Line count for "design": state how many lines of the listing below contain it, without anything else.

★ ★ ★

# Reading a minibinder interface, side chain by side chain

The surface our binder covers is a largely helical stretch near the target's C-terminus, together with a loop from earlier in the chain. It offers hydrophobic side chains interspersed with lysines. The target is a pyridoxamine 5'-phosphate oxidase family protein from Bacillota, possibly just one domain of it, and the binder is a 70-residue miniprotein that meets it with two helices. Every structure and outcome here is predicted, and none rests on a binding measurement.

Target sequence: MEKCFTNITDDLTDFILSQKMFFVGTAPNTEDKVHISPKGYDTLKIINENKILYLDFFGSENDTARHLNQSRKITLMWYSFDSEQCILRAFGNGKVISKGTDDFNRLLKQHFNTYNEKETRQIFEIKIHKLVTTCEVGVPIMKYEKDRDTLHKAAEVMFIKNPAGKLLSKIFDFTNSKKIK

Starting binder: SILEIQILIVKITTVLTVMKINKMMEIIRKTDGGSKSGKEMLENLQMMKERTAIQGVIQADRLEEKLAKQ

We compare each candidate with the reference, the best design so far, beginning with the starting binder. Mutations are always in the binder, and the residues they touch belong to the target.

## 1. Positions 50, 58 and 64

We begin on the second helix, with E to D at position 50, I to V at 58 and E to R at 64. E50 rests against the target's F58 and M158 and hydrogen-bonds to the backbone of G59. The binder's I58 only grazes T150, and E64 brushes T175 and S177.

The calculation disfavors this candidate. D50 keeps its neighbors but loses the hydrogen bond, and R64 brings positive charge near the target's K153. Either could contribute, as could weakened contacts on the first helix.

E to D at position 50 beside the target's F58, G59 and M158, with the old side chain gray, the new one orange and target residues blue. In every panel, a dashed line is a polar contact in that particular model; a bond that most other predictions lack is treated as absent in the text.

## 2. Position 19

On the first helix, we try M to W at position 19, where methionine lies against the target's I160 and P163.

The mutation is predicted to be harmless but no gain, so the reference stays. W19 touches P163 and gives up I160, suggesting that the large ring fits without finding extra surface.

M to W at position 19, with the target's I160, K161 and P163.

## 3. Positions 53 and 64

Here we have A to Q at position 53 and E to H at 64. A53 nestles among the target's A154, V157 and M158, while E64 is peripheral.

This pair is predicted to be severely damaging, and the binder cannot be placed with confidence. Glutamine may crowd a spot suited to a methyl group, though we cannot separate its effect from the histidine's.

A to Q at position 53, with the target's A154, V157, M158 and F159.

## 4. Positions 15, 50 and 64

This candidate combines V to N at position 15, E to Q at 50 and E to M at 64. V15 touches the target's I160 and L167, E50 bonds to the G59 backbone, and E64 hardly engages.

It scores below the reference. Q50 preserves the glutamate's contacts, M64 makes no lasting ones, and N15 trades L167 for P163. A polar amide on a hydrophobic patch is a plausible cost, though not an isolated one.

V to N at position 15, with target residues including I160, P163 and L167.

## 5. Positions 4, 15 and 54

★ ★ ★

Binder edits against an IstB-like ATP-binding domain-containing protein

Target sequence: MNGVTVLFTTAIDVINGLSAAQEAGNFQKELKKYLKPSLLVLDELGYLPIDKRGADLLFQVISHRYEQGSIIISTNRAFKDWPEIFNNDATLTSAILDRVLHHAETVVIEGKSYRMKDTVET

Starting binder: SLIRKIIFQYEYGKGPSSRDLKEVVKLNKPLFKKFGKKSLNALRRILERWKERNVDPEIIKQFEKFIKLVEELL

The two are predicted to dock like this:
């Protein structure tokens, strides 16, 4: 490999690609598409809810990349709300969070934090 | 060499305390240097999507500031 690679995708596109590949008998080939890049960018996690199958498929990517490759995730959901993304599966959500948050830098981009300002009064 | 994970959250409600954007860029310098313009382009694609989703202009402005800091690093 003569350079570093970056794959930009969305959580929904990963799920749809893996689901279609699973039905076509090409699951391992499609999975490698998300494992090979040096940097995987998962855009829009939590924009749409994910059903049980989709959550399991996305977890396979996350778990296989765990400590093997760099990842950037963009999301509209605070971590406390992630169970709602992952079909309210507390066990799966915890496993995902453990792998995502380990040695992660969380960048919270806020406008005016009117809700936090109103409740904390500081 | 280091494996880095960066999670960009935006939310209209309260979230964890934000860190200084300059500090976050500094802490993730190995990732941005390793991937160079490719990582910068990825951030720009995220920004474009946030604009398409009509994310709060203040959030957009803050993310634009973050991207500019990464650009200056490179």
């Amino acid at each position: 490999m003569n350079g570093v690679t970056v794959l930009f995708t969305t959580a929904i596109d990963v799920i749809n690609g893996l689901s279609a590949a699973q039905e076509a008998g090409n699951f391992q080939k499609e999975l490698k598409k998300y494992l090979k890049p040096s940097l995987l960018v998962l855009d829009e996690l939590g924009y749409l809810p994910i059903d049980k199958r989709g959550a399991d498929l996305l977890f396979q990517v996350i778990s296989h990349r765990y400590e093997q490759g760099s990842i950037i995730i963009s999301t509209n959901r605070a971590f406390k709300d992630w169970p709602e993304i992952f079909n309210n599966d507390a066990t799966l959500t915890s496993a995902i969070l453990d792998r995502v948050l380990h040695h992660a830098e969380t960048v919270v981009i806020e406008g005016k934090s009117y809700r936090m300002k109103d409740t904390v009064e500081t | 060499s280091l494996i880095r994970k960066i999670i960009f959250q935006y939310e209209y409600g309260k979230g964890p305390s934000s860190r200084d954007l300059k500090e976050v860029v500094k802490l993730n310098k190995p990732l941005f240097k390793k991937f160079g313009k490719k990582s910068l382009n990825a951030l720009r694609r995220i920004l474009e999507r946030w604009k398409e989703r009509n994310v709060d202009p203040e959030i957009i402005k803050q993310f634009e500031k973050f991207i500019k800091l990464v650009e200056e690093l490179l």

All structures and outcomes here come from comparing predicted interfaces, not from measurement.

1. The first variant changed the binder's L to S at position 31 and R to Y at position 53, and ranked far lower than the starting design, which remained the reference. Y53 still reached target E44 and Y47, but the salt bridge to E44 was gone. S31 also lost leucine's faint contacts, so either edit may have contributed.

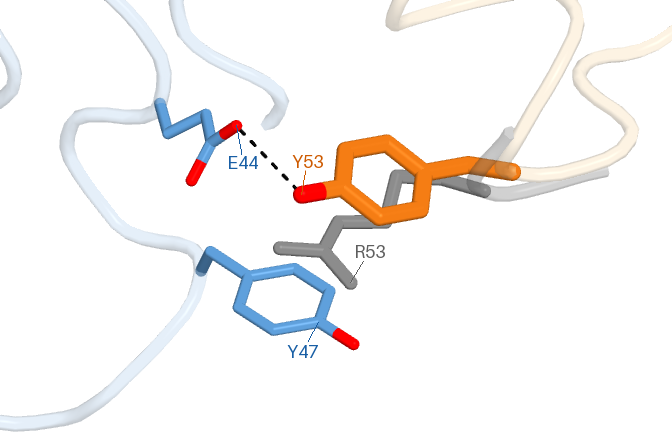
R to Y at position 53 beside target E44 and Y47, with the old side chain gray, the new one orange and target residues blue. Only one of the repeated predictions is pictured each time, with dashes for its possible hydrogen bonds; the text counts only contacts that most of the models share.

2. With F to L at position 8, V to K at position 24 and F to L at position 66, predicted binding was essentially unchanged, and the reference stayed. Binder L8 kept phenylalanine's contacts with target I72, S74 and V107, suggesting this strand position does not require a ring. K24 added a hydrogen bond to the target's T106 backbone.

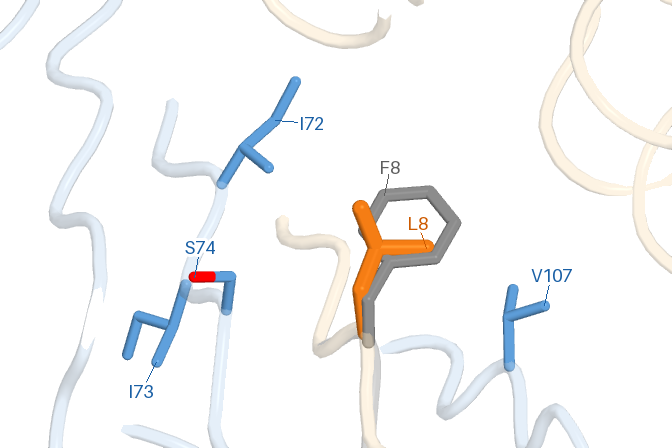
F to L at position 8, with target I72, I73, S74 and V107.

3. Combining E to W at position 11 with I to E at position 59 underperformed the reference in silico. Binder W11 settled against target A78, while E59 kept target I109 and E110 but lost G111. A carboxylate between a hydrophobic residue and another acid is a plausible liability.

★ ★ ★

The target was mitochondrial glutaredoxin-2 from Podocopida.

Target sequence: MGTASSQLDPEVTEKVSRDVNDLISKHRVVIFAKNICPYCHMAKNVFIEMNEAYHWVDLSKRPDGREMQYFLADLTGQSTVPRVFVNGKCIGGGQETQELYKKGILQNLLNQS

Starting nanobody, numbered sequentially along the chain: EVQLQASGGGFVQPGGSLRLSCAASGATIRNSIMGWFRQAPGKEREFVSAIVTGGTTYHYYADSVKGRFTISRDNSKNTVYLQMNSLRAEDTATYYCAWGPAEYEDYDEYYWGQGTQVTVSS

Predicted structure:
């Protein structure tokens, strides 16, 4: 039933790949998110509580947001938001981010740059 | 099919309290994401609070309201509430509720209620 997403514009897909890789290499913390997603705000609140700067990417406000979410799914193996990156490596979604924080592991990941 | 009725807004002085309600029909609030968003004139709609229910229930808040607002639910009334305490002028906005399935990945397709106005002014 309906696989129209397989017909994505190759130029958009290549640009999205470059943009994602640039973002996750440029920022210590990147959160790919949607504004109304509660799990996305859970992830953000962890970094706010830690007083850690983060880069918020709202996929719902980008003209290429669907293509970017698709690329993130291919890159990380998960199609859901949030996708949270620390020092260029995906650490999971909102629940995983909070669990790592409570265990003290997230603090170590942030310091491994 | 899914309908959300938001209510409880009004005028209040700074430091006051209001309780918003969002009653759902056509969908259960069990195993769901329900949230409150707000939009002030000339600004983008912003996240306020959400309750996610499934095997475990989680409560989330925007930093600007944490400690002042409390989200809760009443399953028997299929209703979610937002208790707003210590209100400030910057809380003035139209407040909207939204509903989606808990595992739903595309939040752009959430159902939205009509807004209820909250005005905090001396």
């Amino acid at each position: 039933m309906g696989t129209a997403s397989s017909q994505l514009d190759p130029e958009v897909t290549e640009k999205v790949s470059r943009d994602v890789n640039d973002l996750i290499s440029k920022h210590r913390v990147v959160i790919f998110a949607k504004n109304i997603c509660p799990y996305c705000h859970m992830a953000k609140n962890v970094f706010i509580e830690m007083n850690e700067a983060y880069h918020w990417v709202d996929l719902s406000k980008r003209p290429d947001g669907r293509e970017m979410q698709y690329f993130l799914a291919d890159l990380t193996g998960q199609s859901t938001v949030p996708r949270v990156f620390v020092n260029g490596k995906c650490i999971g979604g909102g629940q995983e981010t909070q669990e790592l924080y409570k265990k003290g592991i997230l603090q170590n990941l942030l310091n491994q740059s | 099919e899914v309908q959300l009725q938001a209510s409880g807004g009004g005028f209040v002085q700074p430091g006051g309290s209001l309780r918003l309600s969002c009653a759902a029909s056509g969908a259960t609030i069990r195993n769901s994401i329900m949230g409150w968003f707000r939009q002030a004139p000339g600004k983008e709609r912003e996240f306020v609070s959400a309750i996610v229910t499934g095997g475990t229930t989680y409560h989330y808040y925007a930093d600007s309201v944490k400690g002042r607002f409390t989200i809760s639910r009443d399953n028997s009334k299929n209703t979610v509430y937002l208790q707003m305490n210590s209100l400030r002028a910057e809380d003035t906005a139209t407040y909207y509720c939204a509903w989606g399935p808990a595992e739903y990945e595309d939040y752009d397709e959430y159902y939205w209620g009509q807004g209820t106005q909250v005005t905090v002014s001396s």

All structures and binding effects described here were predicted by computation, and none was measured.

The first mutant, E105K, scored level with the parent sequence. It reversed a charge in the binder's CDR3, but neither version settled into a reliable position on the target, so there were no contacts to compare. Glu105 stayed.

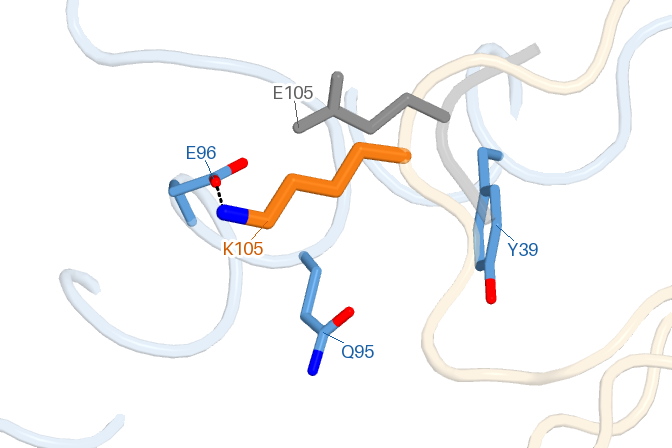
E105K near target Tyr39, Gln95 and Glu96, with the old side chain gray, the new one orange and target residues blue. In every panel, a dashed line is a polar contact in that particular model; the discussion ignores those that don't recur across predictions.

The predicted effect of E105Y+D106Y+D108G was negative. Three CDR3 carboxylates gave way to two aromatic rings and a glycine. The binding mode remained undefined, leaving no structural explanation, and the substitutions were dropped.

★ ★ ★

• Answer to this exercise
2